*** Block opens ***

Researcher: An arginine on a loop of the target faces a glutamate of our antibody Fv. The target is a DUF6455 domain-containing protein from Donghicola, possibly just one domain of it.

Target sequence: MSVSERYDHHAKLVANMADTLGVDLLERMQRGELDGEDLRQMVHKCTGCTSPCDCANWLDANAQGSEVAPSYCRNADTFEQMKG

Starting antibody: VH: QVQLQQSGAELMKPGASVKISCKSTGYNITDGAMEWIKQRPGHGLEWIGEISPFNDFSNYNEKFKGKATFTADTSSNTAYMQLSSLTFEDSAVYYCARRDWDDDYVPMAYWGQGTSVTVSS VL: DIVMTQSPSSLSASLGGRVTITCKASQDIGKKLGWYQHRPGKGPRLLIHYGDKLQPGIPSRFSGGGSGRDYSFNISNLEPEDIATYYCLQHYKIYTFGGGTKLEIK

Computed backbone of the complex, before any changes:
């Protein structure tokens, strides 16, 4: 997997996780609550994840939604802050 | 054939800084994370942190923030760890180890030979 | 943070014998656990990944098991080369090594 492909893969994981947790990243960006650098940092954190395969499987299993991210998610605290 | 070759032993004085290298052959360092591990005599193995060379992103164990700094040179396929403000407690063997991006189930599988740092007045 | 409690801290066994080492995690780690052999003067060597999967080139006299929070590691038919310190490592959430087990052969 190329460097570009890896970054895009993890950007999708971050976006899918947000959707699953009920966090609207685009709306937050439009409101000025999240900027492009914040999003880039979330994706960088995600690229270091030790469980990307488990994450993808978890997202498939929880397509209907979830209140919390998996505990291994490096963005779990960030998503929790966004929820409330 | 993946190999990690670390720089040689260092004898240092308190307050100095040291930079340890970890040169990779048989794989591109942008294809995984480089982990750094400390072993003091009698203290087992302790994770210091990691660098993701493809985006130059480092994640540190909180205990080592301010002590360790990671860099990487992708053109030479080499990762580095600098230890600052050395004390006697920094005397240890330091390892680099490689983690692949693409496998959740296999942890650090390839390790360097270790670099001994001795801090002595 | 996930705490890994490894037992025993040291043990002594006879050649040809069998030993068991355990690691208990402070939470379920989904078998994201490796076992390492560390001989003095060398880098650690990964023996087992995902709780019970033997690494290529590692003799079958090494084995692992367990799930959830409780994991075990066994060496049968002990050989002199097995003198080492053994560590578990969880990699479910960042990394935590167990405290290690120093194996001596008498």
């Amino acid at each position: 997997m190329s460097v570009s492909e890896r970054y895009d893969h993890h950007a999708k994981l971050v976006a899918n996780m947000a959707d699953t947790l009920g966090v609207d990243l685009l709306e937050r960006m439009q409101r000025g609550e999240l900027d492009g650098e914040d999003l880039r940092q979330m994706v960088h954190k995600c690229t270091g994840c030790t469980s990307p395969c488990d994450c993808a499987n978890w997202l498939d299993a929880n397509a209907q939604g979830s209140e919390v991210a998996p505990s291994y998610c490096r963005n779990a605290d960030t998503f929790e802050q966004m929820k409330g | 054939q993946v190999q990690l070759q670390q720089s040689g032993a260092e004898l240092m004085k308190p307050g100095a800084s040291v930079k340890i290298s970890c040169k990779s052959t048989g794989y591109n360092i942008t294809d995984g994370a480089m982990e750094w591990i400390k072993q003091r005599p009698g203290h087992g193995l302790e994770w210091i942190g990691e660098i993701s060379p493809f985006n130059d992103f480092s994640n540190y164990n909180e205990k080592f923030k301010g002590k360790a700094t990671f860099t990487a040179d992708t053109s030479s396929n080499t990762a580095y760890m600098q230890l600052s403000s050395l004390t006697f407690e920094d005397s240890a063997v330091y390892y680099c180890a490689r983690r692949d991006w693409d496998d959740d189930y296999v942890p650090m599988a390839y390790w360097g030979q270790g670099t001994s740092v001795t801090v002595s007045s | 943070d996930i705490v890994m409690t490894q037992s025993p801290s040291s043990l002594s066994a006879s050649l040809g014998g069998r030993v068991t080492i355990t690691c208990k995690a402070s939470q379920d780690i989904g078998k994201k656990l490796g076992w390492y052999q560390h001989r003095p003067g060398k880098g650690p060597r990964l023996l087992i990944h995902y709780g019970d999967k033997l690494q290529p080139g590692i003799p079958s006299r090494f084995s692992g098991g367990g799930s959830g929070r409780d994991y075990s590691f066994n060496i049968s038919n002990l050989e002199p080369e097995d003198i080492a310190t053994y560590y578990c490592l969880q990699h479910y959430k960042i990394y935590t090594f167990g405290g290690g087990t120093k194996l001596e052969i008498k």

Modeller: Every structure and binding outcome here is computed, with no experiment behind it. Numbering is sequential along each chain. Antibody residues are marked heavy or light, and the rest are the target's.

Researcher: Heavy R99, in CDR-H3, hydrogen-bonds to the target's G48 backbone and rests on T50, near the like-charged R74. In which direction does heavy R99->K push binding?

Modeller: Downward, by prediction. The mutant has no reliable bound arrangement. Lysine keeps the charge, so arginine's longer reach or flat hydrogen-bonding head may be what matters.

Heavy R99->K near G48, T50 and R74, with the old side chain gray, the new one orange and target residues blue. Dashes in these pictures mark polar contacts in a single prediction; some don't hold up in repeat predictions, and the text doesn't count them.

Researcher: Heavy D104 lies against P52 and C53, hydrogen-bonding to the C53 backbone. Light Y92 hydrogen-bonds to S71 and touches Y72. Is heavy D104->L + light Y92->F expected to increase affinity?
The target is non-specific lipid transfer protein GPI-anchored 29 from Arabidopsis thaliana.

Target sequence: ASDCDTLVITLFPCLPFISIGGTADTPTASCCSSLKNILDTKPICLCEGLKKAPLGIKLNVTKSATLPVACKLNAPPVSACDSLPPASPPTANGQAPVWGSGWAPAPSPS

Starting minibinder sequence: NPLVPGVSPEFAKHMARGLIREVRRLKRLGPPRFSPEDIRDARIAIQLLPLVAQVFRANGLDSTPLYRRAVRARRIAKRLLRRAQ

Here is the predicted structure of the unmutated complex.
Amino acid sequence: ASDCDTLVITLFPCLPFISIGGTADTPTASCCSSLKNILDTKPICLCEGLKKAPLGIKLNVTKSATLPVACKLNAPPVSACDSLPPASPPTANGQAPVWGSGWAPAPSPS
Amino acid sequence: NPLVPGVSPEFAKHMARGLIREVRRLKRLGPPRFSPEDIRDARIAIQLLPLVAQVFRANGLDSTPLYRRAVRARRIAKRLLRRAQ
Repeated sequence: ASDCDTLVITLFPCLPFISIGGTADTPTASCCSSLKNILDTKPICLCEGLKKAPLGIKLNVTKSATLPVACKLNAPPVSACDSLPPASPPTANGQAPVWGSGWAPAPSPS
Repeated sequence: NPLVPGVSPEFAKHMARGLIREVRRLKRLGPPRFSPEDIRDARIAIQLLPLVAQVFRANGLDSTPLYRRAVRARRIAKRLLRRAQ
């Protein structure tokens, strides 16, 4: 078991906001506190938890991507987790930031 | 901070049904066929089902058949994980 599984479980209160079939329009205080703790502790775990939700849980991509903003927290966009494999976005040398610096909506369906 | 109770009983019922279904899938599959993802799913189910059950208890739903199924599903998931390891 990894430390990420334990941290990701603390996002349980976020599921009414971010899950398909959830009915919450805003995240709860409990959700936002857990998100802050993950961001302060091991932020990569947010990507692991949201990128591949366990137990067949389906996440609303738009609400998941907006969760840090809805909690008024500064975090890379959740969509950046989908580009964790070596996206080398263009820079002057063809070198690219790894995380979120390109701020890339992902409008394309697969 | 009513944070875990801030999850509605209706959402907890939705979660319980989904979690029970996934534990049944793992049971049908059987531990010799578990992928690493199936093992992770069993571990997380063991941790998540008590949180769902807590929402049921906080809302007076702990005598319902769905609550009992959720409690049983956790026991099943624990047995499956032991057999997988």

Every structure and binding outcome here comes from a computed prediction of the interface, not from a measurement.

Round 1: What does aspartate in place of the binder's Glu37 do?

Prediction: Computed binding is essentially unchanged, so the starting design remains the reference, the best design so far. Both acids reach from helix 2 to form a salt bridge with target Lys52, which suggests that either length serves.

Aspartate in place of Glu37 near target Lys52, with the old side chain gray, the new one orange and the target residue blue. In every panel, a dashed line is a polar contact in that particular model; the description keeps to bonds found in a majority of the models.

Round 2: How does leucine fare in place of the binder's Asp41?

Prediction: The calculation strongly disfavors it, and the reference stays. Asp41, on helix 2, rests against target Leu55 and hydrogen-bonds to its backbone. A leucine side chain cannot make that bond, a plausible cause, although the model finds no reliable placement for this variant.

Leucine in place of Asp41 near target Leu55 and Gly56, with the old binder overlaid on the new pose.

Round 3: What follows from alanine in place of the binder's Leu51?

*** Block closes ***
*** Block opens ***

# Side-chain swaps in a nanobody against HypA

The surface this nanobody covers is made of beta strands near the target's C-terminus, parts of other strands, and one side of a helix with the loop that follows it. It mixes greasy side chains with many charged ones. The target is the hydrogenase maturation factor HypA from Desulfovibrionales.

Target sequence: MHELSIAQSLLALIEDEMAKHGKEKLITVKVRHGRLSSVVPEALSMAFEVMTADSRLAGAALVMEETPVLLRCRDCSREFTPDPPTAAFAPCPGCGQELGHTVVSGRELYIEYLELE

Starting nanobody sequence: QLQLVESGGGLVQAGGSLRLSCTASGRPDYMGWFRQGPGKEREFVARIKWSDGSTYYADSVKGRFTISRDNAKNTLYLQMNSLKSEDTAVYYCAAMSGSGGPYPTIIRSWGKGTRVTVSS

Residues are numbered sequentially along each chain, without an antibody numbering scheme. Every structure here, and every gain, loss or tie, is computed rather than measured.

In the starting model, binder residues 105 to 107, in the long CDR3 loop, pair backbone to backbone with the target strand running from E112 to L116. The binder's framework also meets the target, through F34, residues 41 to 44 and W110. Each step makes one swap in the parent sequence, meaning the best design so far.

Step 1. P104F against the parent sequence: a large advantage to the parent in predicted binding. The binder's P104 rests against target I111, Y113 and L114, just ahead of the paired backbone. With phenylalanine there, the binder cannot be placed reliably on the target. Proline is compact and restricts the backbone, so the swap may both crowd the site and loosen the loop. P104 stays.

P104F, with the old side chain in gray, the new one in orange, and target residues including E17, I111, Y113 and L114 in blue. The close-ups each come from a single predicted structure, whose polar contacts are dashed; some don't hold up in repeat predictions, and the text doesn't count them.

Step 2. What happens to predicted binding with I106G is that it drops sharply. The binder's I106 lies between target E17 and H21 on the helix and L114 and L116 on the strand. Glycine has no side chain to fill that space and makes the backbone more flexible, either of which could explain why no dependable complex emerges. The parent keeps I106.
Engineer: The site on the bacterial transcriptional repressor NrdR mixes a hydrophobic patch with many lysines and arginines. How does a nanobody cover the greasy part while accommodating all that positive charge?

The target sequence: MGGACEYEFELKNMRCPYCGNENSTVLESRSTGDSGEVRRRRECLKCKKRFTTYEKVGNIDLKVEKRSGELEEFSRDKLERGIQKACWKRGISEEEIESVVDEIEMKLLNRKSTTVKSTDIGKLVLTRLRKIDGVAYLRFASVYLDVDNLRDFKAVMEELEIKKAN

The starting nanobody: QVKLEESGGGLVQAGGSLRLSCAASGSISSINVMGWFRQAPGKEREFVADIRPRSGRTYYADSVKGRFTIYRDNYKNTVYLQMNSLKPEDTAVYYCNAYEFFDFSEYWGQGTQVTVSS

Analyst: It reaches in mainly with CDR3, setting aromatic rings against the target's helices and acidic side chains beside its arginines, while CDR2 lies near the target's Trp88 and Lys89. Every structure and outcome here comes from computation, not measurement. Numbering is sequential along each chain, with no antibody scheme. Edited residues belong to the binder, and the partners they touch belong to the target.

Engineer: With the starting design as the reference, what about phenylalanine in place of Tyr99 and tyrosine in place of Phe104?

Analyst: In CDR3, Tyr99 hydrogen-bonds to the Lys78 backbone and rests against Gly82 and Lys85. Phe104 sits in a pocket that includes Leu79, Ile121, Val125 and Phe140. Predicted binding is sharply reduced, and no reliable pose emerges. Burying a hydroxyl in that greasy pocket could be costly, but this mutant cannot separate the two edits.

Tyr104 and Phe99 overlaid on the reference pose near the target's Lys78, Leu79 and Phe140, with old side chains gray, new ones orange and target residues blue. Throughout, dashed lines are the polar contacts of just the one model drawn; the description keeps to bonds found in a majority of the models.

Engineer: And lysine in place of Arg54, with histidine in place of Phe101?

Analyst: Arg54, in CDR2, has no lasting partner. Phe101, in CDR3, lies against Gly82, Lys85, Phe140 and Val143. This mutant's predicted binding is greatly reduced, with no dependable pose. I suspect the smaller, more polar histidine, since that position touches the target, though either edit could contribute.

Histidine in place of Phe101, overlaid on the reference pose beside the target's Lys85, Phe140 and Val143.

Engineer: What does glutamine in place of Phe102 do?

*** Block closes ***
*** Block opens ***

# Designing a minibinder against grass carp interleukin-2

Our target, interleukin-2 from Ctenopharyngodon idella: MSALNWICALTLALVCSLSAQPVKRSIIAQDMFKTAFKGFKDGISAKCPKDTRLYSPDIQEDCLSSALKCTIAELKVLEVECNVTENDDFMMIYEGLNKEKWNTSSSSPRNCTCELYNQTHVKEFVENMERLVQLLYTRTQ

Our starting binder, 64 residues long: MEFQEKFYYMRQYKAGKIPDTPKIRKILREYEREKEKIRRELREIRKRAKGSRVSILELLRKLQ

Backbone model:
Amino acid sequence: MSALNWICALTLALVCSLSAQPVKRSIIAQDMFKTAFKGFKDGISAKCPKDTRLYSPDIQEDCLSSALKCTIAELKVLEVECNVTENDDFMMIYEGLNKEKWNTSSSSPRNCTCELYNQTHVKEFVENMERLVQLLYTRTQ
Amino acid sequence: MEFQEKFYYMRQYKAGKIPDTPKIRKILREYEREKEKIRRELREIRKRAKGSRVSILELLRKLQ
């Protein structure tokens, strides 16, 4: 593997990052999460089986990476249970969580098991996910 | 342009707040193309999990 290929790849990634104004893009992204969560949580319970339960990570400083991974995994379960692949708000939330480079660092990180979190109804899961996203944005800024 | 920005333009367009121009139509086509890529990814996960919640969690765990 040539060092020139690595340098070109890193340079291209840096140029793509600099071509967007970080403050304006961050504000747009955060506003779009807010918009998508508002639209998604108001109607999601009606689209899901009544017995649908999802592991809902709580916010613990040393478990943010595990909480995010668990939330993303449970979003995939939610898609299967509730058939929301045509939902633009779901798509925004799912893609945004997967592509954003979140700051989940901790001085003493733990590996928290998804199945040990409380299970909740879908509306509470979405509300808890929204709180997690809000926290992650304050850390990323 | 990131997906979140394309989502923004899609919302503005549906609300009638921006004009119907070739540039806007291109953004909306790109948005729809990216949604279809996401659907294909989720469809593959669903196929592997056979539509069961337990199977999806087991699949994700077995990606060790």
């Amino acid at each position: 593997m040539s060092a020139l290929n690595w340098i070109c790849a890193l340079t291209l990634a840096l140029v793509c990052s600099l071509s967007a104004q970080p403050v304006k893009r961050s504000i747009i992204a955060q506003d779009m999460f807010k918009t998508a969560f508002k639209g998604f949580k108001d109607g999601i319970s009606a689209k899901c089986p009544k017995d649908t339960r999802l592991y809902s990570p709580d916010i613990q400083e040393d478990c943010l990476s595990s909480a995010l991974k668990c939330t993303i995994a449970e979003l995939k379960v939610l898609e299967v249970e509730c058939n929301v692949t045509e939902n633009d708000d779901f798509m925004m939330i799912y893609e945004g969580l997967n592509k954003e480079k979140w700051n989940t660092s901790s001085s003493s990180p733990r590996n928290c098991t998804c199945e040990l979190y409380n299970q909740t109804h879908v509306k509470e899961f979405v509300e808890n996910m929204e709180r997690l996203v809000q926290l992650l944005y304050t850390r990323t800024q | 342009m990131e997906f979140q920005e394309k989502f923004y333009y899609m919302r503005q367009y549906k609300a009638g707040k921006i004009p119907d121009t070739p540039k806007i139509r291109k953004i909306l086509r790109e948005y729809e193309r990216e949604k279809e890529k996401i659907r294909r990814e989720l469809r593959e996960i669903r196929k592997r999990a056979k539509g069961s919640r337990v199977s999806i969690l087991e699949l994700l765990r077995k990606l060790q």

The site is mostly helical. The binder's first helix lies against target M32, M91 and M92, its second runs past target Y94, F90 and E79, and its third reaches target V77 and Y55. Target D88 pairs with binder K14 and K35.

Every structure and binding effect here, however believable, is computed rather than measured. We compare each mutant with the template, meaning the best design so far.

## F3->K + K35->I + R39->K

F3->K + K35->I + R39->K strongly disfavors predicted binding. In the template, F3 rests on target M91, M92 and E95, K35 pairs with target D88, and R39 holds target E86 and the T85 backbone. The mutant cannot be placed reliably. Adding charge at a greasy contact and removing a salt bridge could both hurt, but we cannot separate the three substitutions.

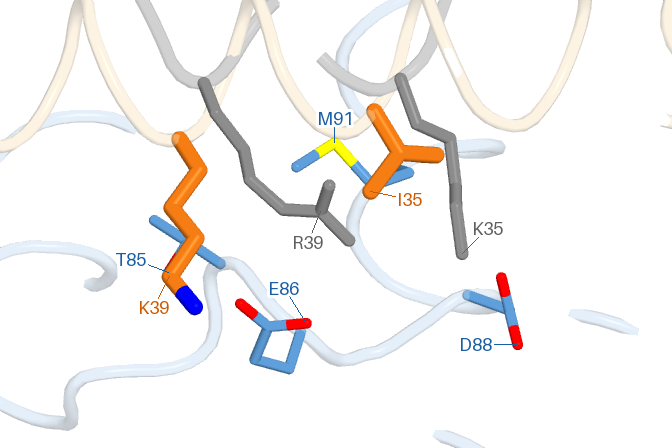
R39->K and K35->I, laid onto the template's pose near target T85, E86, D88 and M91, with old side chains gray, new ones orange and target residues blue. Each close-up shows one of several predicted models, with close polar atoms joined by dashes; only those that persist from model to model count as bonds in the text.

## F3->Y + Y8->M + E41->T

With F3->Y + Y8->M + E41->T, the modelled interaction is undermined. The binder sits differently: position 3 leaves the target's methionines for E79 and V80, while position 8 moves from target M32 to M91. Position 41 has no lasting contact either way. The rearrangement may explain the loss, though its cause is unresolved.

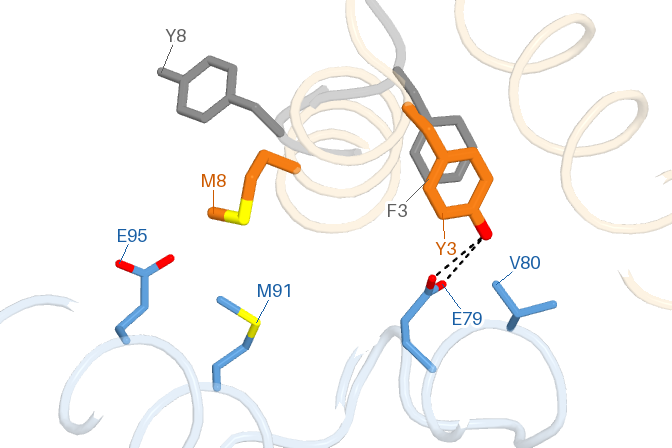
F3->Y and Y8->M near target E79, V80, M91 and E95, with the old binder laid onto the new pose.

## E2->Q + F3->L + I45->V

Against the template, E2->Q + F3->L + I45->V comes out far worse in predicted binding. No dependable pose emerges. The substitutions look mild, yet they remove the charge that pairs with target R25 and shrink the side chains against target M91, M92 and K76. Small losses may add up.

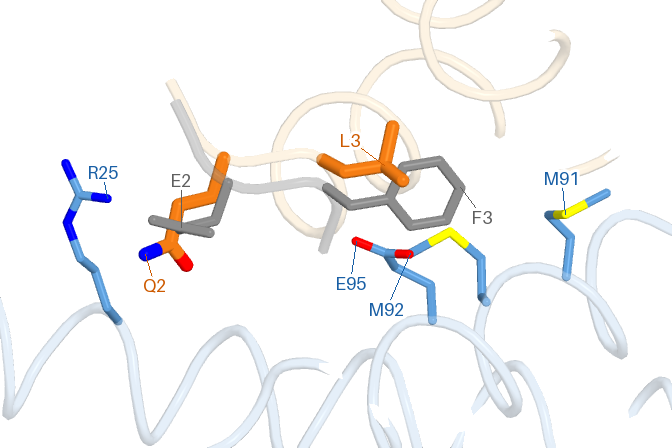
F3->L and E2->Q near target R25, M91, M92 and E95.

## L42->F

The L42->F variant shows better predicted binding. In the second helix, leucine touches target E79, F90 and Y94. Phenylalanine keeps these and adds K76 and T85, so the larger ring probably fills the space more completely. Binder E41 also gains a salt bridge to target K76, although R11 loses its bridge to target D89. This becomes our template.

*** Block closes ***

▶ _Task requirements_
In the listing above, the lines from the one containing "Here is the" through the one containing "Round 1: What" must be set down exactly, with no other lines.

▶ _Written solution_
Here is the predicted structure of the unmutated complex.
Amino acid sequence: ASDCDTLVITLFPCLPFISIGGTADTPTASCCSSLKNILDTKPICLCEGLKKAPLGIKLNVTKSATLPVACKLNAPPVSACDSLPPASPPTANGQAPVWGSGWAPAPSPS
Amino acid sequence: NPLVPGVSPEFAKHMARGLIREVRRLKRLGPPRFSPEDIRDARIAIQLLPLVAQVFRANGLDSTPLYRRAVRARRIAKRLLRRAQ
Repeated sequence: ASDCDTLVITLFPCLPFISIGGTADTPTASCCSSLKNILDTKPICLCEGLKKAPLGIKLNVTKSATLPVACKLNAPPVSACDSLPPASPPTANGQAPVWGSGWAPAPSPS
Repeated sequence: NPLVPGVSPEFAKHMARGLIREVRRLKRLGPPRFSPEDIRDARIAIQLLPLVAQVFRANGLDSTPLYRRAVRARRIAKRLLRRAQ
């Protein structure tokens, strides 16, 4: 078991906001506190938890991507987790930031 | 901070049904066929089902058949994980 599984479980209160079939329009205080703790502790775990939700849980991509903003927290966009494999976005040398610096909506369906 | 109770009983019922279904899938599959993802799913189910059950208890739903199924599903998931390891 990894430390990420334990941290990701603390996002349980976020599921009414971010899950398909959830009915919450805003995240709860409990959700936002857990998100802050993950961001302060091991932020990569947010990507692991949201990128591949366990137990067949389906996440609303738009609400998941907006969760840090809805909690008024500064975090890379959740969509950046989908580009964790070596996206080398263009820079002057063809070198690219790894995380979120390109701020890339992902409008394309697969 | 009513944070875990801030999850509605209706959402907890939705979660319980989904979690029970996934534990049944793992049971049908059987531990010799578990992928690493199936093992992770069993571990997380063991941790998540008590949180769902807590929402049921906080809302007076702990005598319902769905609550009992959720409690049983956790026991099943624990047995499956032991057999997988």

Every structure and binding outcome here comes from a computed prediction of the interface, not from a measurement.

Round 1: What does aspartate in place of the binder's Glu37 do?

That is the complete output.